Exercise prompt -
Begin with the first line of the entries below. Copy each line exactly, stopping after the one that contains "Computed backbone of".

Records drawn from a dataset
□ □ □ □ □ □ □

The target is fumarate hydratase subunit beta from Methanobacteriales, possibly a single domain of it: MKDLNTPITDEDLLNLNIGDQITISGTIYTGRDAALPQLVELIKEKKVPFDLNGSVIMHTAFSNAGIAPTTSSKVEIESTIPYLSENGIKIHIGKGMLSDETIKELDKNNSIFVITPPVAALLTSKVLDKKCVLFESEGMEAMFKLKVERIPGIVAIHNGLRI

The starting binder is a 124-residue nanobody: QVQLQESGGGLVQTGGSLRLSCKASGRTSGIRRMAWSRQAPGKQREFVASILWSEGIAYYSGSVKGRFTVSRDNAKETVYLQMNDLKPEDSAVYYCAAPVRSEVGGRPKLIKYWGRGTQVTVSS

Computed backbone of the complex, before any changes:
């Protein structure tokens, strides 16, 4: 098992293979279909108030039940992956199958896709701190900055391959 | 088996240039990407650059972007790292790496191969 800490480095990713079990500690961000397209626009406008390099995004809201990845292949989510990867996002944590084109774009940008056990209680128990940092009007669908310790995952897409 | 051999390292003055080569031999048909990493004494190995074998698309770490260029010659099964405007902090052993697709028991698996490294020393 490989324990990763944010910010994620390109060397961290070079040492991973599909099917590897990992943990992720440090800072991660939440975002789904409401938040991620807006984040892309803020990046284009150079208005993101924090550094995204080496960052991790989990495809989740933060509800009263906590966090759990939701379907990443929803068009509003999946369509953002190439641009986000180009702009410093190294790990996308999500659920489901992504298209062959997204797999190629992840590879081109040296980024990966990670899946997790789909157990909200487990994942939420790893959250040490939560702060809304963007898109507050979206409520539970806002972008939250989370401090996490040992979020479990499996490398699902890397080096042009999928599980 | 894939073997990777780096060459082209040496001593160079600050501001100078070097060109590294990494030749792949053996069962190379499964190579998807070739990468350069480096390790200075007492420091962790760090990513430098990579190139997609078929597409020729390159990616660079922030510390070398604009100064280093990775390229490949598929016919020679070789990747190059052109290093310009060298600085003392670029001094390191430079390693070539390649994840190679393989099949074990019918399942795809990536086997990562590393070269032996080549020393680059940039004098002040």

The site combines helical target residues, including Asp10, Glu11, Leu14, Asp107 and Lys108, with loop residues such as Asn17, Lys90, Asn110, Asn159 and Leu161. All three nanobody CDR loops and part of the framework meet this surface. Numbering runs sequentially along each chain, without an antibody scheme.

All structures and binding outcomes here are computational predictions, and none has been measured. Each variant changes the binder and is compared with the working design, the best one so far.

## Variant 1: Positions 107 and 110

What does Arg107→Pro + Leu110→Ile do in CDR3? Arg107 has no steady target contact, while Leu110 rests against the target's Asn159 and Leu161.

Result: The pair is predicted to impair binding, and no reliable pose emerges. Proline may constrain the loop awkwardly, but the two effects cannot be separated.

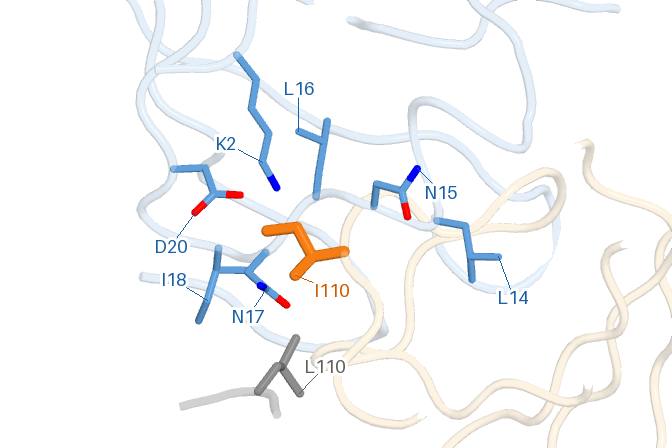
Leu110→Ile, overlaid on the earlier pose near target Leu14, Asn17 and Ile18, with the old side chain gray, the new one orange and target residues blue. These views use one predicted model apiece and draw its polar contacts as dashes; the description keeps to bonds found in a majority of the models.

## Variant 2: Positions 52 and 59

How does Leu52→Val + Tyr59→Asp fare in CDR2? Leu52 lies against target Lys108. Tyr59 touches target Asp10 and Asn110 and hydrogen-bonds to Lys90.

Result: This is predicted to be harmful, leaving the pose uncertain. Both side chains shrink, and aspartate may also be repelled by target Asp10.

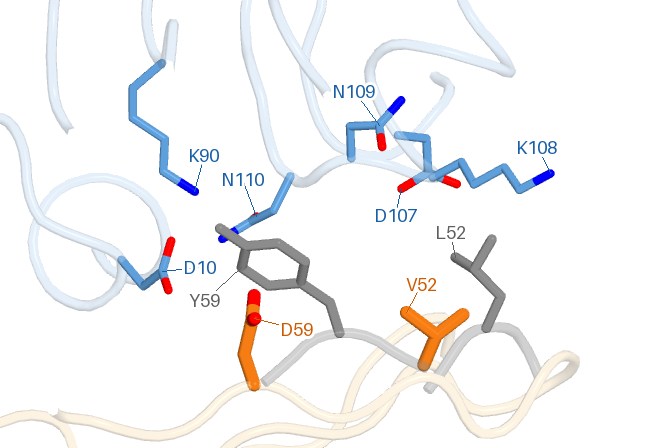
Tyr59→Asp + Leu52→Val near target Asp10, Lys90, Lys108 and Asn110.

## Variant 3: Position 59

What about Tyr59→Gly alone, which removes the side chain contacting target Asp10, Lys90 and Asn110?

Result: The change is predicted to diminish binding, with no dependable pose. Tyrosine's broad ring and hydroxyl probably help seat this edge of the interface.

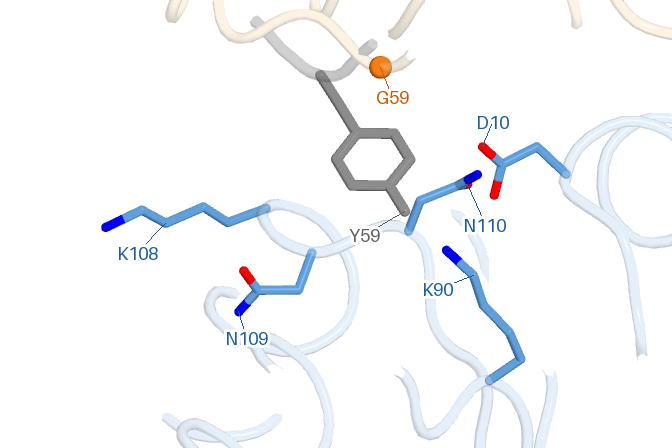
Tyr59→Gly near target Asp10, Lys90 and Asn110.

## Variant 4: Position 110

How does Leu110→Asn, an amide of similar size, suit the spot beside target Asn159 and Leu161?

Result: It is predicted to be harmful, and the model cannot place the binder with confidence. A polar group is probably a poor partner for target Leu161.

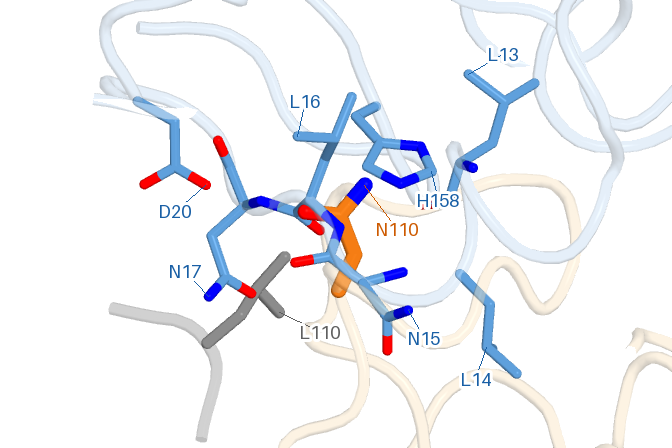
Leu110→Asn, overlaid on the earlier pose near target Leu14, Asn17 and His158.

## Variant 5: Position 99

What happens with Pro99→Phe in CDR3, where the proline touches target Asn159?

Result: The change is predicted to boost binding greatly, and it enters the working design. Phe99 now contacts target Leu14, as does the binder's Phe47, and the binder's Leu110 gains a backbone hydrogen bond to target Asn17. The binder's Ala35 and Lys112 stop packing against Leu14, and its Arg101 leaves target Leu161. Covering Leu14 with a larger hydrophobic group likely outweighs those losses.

□ □ □ □ □ □ □

Solution to this exercise -
The target is fumarate hydratase subunit beta from Methanobacteriales, possibly a single domain of it: MKDLNTPITDEDLLNLNIGDQITISGTIYTGRDAALPQLVELIKEKKVPFDLNGSVIMHTAFSNAGIAPTTSSKVEIESTIPYLSENGIKIHIGKGMLSDETIKELDKNNSIFVITPPVAALLTSKVLDKKCVLFESEGMEAMFKLKVERIPGIVAIHNGLRI

The starting binder is a 124-residue nanobody: QVQLQESGGGLVQTGGSLRLSCKASGRTSGIRRMAWSRQAPGKQREFVASILWSEGIAYYSGSVKGRFTVSRDNAKETVYLQMNDLKPEDSAVYYCAAPVRSEVGGRPKLIKYWGRGTQVTVSS

Computed backbone of the complex, before any changes:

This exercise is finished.